以下同様に、ポリイミドフィルムおよびポリイミドフィルムを作製する際に生じたフィルム屑の使用量、含アミノ基化合物、アルコール、水の量を表1〜4に示すように変えて実験を行った。結果を表1〜4に示す。なお、処理環境が「密閉」で、温度条件が100℃以上125℃未満の場合に於いては、回転式染色試験機ミニカラー(テクサム技研社製)を用い、同試験機のステンレス製ポットを用いて処理を行った。
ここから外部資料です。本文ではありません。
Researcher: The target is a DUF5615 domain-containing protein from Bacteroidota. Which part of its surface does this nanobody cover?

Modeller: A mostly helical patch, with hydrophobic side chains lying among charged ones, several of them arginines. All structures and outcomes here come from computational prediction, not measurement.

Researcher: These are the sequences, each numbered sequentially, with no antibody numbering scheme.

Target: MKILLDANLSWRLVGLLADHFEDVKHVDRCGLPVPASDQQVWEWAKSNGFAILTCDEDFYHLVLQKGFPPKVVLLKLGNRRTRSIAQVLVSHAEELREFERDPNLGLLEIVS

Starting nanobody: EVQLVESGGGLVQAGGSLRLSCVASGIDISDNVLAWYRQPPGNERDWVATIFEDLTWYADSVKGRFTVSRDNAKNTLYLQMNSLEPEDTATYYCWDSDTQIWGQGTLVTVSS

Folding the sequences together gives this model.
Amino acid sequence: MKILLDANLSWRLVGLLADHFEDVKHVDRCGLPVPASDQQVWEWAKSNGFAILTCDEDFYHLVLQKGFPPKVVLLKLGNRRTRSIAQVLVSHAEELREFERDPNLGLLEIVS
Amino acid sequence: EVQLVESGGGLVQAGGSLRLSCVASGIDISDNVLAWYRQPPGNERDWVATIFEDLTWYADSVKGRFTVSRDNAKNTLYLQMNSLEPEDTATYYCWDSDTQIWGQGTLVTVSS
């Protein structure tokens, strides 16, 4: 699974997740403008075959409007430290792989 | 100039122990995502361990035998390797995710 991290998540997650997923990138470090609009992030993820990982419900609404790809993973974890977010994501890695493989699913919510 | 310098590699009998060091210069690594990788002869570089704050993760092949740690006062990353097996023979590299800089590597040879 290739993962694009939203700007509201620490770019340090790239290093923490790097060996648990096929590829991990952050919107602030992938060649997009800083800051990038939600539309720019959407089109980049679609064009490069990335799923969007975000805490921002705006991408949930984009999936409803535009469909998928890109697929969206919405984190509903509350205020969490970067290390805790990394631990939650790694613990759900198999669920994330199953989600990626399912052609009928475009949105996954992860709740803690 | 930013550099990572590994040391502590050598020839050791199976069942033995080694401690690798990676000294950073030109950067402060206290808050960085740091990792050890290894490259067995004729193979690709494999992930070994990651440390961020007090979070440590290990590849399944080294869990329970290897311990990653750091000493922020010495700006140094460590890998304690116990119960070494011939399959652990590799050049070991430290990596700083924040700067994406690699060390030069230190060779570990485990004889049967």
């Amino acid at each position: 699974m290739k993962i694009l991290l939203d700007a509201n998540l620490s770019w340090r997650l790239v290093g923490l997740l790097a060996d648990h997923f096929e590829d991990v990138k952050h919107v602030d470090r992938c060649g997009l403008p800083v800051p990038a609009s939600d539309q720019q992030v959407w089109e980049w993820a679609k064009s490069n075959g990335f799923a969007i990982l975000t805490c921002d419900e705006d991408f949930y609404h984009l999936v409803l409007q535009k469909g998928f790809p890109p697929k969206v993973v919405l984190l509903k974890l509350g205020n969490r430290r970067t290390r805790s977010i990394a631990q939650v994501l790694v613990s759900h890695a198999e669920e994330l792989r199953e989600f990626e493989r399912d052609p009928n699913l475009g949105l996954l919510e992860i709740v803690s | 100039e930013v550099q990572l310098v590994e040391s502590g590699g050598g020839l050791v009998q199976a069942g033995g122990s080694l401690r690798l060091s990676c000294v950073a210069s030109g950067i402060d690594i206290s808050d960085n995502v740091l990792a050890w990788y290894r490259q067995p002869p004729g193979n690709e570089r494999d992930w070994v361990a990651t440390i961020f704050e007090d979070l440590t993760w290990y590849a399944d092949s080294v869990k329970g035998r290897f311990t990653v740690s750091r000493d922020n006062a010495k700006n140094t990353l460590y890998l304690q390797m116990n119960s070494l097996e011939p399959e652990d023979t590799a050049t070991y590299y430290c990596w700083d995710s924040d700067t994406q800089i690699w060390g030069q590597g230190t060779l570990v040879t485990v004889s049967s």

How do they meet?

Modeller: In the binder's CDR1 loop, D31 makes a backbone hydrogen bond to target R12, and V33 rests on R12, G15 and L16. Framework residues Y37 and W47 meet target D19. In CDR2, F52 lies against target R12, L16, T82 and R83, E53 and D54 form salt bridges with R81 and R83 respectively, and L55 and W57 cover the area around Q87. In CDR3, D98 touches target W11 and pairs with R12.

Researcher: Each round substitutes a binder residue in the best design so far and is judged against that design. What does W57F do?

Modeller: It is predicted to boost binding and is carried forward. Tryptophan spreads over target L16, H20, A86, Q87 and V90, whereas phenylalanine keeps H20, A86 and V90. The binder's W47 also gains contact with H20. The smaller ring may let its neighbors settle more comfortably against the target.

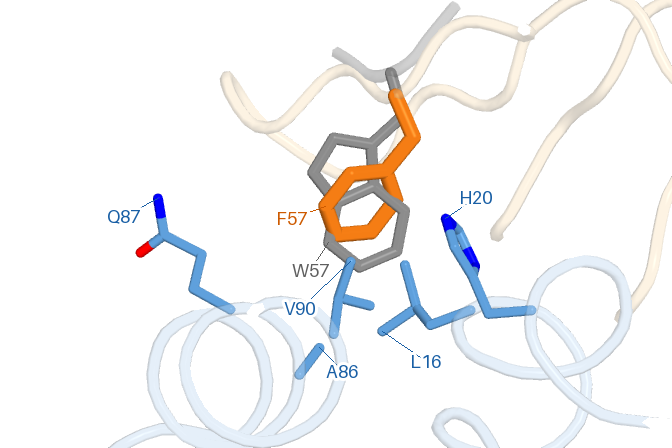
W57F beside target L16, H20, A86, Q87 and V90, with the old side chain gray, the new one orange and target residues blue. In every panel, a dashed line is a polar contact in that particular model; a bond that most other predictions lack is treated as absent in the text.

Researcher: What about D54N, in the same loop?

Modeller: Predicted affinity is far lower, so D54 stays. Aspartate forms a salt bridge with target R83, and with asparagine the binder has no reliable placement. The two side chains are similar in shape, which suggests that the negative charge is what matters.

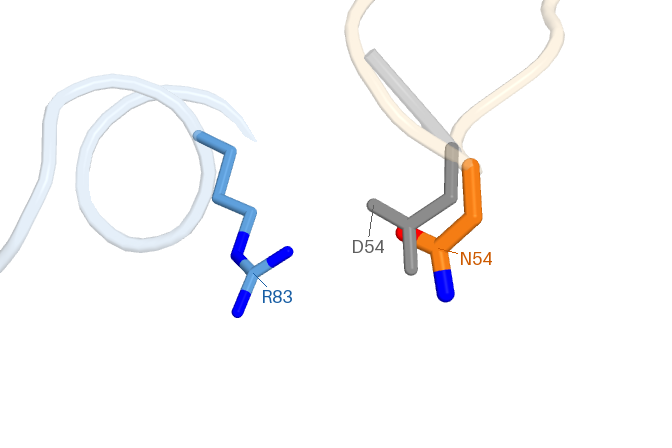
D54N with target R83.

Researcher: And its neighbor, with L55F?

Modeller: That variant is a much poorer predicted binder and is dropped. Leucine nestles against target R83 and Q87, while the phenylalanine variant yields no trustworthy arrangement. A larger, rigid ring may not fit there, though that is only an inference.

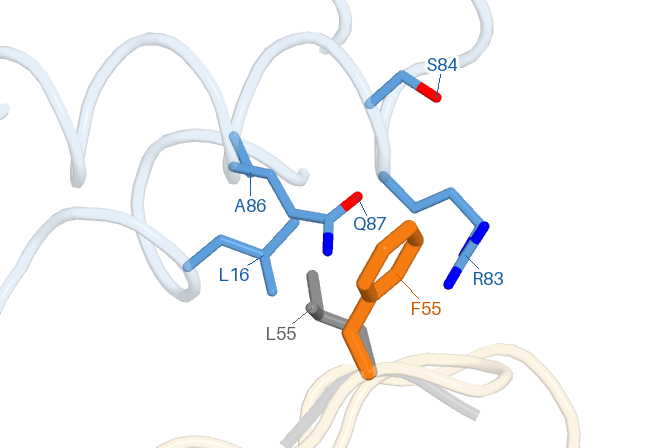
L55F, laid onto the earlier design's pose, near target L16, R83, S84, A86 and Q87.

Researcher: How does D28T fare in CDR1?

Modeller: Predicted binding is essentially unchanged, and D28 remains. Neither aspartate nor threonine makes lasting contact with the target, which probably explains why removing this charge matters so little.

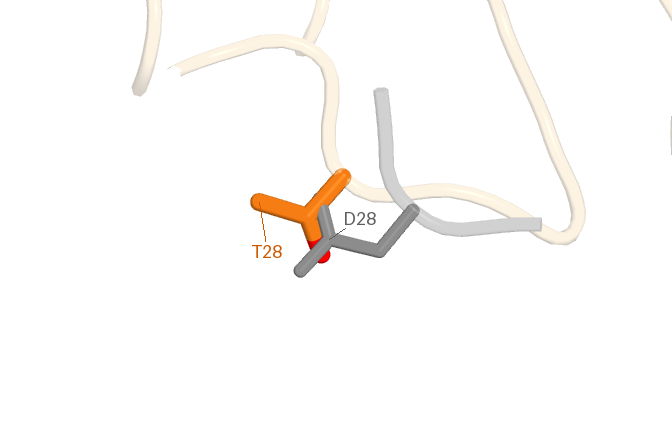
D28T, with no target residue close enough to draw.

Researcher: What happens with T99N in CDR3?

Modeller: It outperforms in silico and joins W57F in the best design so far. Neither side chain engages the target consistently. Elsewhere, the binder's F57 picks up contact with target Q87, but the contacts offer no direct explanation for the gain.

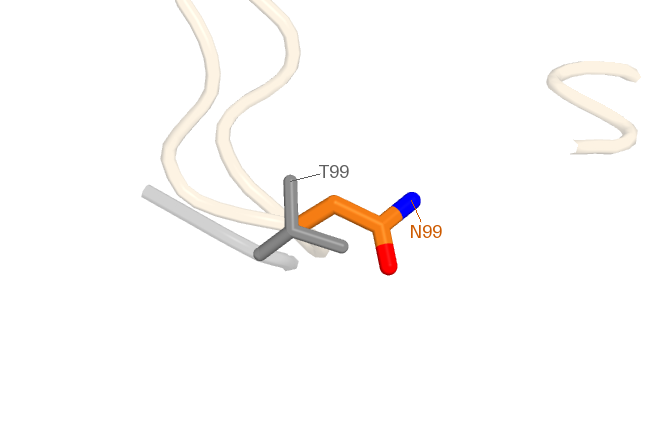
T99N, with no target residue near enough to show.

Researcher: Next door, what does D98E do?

処理温度が125℃以上の場合は、密閉したミニカラー試験機用ポットを、PCT試験器(平山製作所製)に入れて処理を行った。
Claims (5)
- ジアミン類と、カルボン酸類とを重縮合して得られたポリイミドを、(A)モノエタノールアミン、エタノールアミン、プロパノールアミン、ブタノールアミン、ジエタノールアミン、ジプロパノールアミン、ヒドラジン1水和物、エチレンジアミン、およびジメチルアミンからなる群より選択される少なくとも1種以上の、分子内にアミノ基を有する水溶性化合物、(B)エチレングリコール、ジエチレングリコール、トリエチレングリコール、グリセリン、エチレングリコールメチルセロソルブ、エチレングリコールエチルセロソルブ、やエチレングリコール、ジエチレングリコール、トリエチレングリコール、グリセリンのエステルやアミノ誘導体、及びスルフォン酸誘導体からなる群より選択される少なくとも1種以上の水溶性アルコール 、(C)水、を含む処理液中において、加水分解工程を少なくとも含み、該加水分解工程が95℃を超え、200℃未満の温度でなされることを特徴とするポリイミドの分解・回収方法。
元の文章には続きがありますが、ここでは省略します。